Once Upon a Time in America

ID

Tidings

Authors as Published

In a recent provocative article in Commonweal Charles Morris contended that the United States has created a plutocracy that appears to be turning into “a creaky, debt-ridden, class-based, and post-imperial society.” Of his propositions I focus here on some of the implications of growing income inequality and its relationship to class and mobility in the United States. For much of the post-World War II period the richest 1 percent of U.S. citizens reported incomes that comprised 8-10 percent of all taxable income in the nation. The share of national income of that small group rose in the 1970s and thereafter until it reached 24 percent of all taxable income in 2007, the greatest percentage the richest of Americans have enjoyed since 1928. Obviously, a trebling of the nation’s income accruing to a tiny group of Americans within a scant three decades was likely to have consequences. And so it has, creating a marked change in Americans’ social mobility. In the United States today, parental income has a 50 percent weight in predicting children’s incomes⎯a level equaled only by the United Kingdom⎯ resulting in the lowest social mobility rate among 9 major industrialized nations.

This income shift may be coupled with stagnating real wages since 1973 for the largest share of Americans and the declining availability of health and other benefits, including retirement packages, for millions of workers, particularly with the collapse of the stock market in 2008. When so considered, these factors together produce a bleak picture for the average US family struggling to make ends meet. And, of course, in the aftermath of the recent recession, national unemployment has hovered between 9 and 10 percent, not including a large number of individuals who have given up the job search process and left the workforce. These trends certainly seem sufficient to create fear and consternation among citizens, especially as they appear to have come rapidly and through no apparent fault of individual choices.

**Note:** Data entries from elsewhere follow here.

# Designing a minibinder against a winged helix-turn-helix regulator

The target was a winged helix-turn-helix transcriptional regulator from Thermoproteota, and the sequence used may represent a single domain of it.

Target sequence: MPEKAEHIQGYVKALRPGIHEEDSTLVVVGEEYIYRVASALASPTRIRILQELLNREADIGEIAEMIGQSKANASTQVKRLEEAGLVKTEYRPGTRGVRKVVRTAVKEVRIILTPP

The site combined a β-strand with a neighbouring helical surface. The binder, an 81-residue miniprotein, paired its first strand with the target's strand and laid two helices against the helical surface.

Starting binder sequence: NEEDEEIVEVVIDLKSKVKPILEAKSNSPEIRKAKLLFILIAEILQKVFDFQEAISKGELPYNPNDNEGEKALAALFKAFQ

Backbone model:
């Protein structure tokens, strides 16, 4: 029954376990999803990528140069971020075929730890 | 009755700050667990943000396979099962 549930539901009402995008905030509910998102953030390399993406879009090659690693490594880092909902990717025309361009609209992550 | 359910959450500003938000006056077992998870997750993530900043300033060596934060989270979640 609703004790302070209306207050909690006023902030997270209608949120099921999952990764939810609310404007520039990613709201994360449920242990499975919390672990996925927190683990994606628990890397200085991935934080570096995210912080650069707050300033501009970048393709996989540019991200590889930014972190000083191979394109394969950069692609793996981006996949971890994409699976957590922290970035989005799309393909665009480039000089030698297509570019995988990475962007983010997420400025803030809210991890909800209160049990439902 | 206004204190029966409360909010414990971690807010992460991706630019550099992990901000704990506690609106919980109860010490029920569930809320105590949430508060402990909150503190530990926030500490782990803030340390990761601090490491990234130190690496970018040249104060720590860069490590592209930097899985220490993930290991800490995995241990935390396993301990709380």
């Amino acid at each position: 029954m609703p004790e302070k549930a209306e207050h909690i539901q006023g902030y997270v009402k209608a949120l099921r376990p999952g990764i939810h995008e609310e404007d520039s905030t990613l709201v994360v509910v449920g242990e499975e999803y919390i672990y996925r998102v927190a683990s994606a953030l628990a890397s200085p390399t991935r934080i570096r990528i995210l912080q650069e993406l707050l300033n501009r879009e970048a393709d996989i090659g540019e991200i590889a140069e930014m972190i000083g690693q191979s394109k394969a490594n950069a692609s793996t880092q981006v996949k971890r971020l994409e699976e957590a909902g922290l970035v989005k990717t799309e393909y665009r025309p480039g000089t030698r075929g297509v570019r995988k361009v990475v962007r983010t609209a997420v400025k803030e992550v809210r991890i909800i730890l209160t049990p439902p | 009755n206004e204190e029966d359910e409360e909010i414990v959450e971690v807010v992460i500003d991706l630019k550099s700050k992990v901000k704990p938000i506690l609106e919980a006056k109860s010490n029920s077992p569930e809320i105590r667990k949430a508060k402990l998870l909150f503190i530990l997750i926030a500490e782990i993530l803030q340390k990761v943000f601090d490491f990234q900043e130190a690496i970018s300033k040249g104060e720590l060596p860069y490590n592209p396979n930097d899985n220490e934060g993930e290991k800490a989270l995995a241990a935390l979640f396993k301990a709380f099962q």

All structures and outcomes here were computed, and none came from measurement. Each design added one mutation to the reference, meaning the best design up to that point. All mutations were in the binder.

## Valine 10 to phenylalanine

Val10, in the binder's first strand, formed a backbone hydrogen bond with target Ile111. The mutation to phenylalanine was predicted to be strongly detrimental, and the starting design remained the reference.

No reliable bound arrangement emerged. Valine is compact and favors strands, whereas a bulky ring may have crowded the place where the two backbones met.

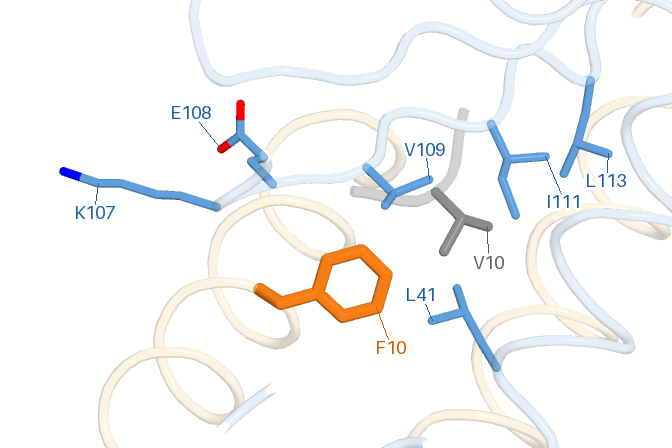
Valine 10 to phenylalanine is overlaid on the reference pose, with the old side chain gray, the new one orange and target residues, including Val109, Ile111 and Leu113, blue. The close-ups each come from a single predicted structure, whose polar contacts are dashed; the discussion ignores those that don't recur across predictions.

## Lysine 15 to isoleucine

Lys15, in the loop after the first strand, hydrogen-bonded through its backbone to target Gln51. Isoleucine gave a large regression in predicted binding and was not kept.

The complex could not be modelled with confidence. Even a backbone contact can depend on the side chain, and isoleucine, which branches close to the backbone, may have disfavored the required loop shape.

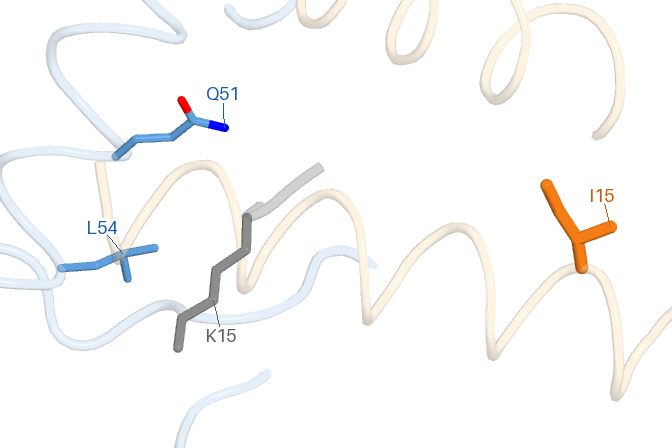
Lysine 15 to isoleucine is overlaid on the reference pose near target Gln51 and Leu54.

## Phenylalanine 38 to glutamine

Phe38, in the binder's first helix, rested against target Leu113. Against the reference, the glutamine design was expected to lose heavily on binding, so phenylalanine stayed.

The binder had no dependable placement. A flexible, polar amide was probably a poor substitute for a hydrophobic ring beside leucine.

To make matters still worse, many economists have noted, some workers may never regain employment following this recession. In any case, unemployment in its aftermath remains historically high.

But none of these concerns hold true for the nation’s wealthiest, or for the earnings of those financial institutions widely held responsible for playing leading roles in creating the recent recession. For that top income group and those organizations, earnings and wealth have risen sharply in the last two years. Few would argue with the view the nation needs healthy banks and well-capitalized investors and financial institutions, but this situation is nonetheless richly ironic. Most analysts agree the roots of the nation’s recent financial crisis may be traced to deregulation of the banking and financial industry and the excesses that such steps made feasible and possible for those institutions. While government officials surely supported deregulation, they did so at the behest of vigorous and massive lobbying by banks, and on the view pressed often and visibly by leaders of those corporations that “freer” markets and a larger share of space in the political economy devoted to market institutions could only benefit Americans by creating new sources of capital and employment. In fact, instead, if Morris and others are correct, the ironic result of broad-scale financial deregulation was market excess, a nation of indebted citizens and decreased opportunity for social mobility among the children of millions of middle and working class families. This legacy is more than lamentable. It represents a national shame.

It is understandable in these conditions that many citizens are angry and looking for someone or something to blame for their difficult predicaments. What is harder to fathom is why so many would blame government for their woes when their situation was created both by their own embrace of elected leaders pressing the putatively positive roles of virtually unfettered markets and the frequent unadulterated greed of those who most vigorously sought “to get government off their backs.” In short, it seems odd for voters to blame the government when they collectively elected public leaders who vigorously propounded an ideology of “less government” and privatized governance that yielded the results they now lament. And, again and in any case, government officials took such actions concerning banking and financial institutions only after strong and sustained lobbying efforts by the financial industry. So, the puzzle seems to be why so many Americans would blame their government for creating a situation that arose from banking industry actions and their own actions.

The answer is not clear, but may lie partially in the same conflicted tangle of voter sentiments that fostered reckless deregulation and toleration of financial excess in the first place. U.S. citizens have at once distrusted government, placed enormous demands on it and sought to make it more “efficient” by making it operate more like a “business;” that is, more market-like. The result of such steps most often has been diffused accountability, increased complexity and longer implementation chains to secure effective public action. In such a climate, it can be more than difficult to trace causes and consequences, a situation that compounds fears already afoot that “those guys in government cannot get anything right.” Such surely misses the point, but understanding that fact may not matter so long as voters choose to lash out at government as a convenient scapegoat, rather than reflect on their own choices and values or debate and rethink their assumptions concerning the appropriate roles for democratic politics and the market in the broader political economy. Simply reacting blindly in fear and anger will do little to address this fundamental concern, but it remains an open question whether the nation is any longer equipped to engage in the dialogue and to make the choices necessary to define an alternate course. Sobering decisions lie ahead. It is not now clear whether they will be made amidst vigorous and informed debate or out of fear and scapegoating of a misplaced target of ire.